Article
作者: Ahle, Guido ; Blonski, Marie ; Azar, Nabih ; Shor, Natalia ; Davi, Frédéric ; Bravetti, Clotilde ; Psimaras, Dimitri ; Gauthier, Nicolas ; Jacque, Nathalie ; Campidelli, Arnaud ; Quoc, Stéphanie Nguyen ; Waultier-Rascalou, Agathe ; Boussen, Inès ; le Garff-Tavernier, Magali ; Uzunov, Madalina ; Alentorn, Agusti ; Ouzegdouh, Maya ; Metz, Carole ; Guffroy, Blandine ; Choquet, Sylvain ; Willems, Lise ; Ursu, Renata ; Souchet, Laetitia ; Barrie, Maryline ; Baron, Marine ; Corvilain, Emilie ; Houillier, Caroline ; Morel, Véronique ; Soussain, Carole ; di Blasi, Roberta ; Alcantara, Marion ; Houot, Roch ; Weiss, Nicolas ; Roos-Weil, Damien ; Hoang-Xuan, Khê
AbstractThe prognosis of relapsed primary central nervous system lymphoma (PCNSL) remains dismal. CAR T‐cells are a major contributor to systemic lymphomas, but their use in PCNSL is limited. From the LOC network database, we retrospectively selected PCNSL who had leukapheresis for CAR‐T cells from the third line of treatment, and, as controls, PCNSL treated with any treatment, at least in the third line and considered not eligible for ASCT. Twenty‐seven patients (median age: 68, median of three previous lines, including ASCT in 14/27) had leukapheresis, of whom 25 received CAR T‐cells (tisa‐cel: N = 16, axi‐cel: N = 9) between 2020 and 2023. All but one received a bridging therapy. The median follow‐up after leukapheresis was 20.8 months. The best response after CAR‐T cells was complete response in 16 patients (64%). One‐year progression‐free survival from leukapheresis was 43% with a plateau afterward. One‐year relapse‐free survival was 79% for patients in complete or partial response at CAR T‐cell infusion.
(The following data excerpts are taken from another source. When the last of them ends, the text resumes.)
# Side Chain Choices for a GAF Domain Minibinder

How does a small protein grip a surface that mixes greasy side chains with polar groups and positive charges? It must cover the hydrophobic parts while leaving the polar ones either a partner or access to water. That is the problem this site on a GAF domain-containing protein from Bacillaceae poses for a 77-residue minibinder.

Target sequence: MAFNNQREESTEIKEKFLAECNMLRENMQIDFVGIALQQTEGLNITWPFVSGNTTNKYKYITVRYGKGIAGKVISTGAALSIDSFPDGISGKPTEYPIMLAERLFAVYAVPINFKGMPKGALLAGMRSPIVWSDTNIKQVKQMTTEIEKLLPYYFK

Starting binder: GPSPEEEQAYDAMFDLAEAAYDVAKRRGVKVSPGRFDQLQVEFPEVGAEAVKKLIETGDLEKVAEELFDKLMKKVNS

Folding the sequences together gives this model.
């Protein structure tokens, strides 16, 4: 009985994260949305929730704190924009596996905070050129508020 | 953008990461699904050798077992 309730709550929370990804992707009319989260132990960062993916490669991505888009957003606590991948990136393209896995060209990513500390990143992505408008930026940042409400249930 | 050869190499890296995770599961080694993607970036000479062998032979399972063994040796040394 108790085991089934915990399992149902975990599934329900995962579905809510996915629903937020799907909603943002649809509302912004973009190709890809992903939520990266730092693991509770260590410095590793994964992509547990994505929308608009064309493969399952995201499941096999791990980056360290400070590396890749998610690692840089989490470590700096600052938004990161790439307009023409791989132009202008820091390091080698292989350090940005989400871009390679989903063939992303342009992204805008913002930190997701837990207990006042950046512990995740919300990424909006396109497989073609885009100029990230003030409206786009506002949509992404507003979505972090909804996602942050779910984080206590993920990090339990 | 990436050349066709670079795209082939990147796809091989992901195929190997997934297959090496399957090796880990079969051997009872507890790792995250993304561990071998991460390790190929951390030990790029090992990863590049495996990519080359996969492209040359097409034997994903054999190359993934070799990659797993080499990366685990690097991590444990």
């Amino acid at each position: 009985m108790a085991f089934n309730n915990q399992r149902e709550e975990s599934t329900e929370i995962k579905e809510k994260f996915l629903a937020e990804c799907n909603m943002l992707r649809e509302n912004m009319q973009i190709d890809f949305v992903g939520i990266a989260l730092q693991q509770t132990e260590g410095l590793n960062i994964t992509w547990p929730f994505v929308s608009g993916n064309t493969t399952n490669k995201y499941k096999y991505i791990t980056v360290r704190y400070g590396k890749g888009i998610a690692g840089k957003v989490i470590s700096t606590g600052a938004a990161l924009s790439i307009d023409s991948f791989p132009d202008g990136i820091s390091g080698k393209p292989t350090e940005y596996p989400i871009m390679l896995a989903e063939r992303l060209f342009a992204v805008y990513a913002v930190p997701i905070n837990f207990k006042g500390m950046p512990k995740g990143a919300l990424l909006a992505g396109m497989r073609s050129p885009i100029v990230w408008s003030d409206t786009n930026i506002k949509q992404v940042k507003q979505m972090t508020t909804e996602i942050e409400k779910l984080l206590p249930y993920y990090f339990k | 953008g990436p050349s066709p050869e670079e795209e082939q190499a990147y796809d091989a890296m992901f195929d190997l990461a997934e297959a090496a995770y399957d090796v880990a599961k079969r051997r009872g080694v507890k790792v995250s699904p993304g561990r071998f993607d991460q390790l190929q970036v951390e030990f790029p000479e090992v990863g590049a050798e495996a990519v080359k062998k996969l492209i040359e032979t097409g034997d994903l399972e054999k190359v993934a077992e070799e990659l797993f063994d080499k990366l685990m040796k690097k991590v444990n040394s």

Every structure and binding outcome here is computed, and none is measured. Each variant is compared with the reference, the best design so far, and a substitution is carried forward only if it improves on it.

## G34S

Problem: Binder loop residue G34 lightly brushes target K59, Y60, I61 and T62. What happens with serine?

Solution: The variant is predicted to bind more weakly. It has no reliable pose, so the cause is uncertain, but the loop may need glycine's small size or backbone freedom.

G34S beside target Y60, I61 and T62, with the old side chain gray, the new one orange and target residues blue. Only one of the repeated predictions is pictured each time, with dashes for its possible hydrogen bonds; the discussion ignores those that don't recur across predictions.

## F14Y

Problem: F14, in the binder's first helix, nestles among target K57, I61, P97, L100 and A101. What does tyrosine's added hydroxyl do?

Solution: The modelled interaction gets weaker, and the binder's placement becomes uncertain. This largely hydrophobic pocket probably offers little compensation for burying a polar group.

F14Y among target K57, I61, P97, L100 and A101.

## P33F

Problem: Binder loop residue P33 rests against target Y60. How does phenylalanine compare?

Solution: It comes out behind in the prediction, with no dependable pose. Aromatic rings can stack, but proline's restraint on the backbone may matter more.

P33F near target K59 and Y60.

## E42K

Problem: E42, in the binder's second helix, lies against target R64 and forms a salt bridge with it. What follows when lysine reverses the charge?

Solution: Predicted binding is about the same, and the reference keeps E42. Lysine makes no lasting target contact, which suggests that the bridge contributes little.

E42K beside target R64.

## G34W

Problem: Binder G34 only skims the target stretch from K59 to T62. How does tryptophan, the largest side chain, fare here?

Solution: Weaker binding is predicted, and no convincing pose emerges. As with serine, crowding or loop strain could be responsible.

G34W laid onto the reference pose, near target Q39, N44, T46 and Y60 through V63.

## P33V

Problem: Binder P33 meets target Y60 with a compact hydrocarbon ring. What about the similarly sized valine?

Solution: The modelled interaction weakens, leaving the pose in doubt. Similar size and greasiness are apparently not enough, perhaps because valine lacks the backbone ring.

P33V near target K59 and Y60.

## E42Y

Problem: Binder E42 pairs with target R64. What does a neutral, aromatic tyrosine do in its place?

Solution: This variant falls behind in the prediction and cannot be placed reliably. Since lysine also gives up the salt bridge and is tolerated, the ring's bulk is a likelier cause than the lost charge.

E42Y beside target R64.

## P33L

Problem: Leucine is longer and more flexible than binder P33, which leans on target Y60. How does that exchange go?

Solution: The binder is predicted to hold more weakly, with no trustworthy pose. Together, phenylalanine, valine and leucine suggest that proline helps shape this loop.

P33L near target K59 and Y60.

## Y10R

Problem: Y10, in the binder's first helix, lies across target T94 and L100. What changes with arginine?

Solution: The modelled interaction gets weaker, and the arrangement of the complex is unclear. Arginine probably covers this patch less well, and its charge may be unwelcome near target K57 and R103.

The median overall survival was 21.2 months. Twenty‐three patients experienced a cytokine release syndrome and 17/25 patients (68%) a neurotoxicity (five grade ≥3). The efficacy endpoints were significantly better in the CAR T‐cell group than in the control group (N = 247) (median PFS: 3 months; median OS: 4.7 months; p < 0.001). This series represents the largest cohort of PCNSL treated with CAR T‐cells reported worldwide. CAR T‐cells are effective in relapsed PCNSL, with a high rate of long‐term remission and a reassuring tolerance profile. The results seem clearly superior to those usually observed in this setting.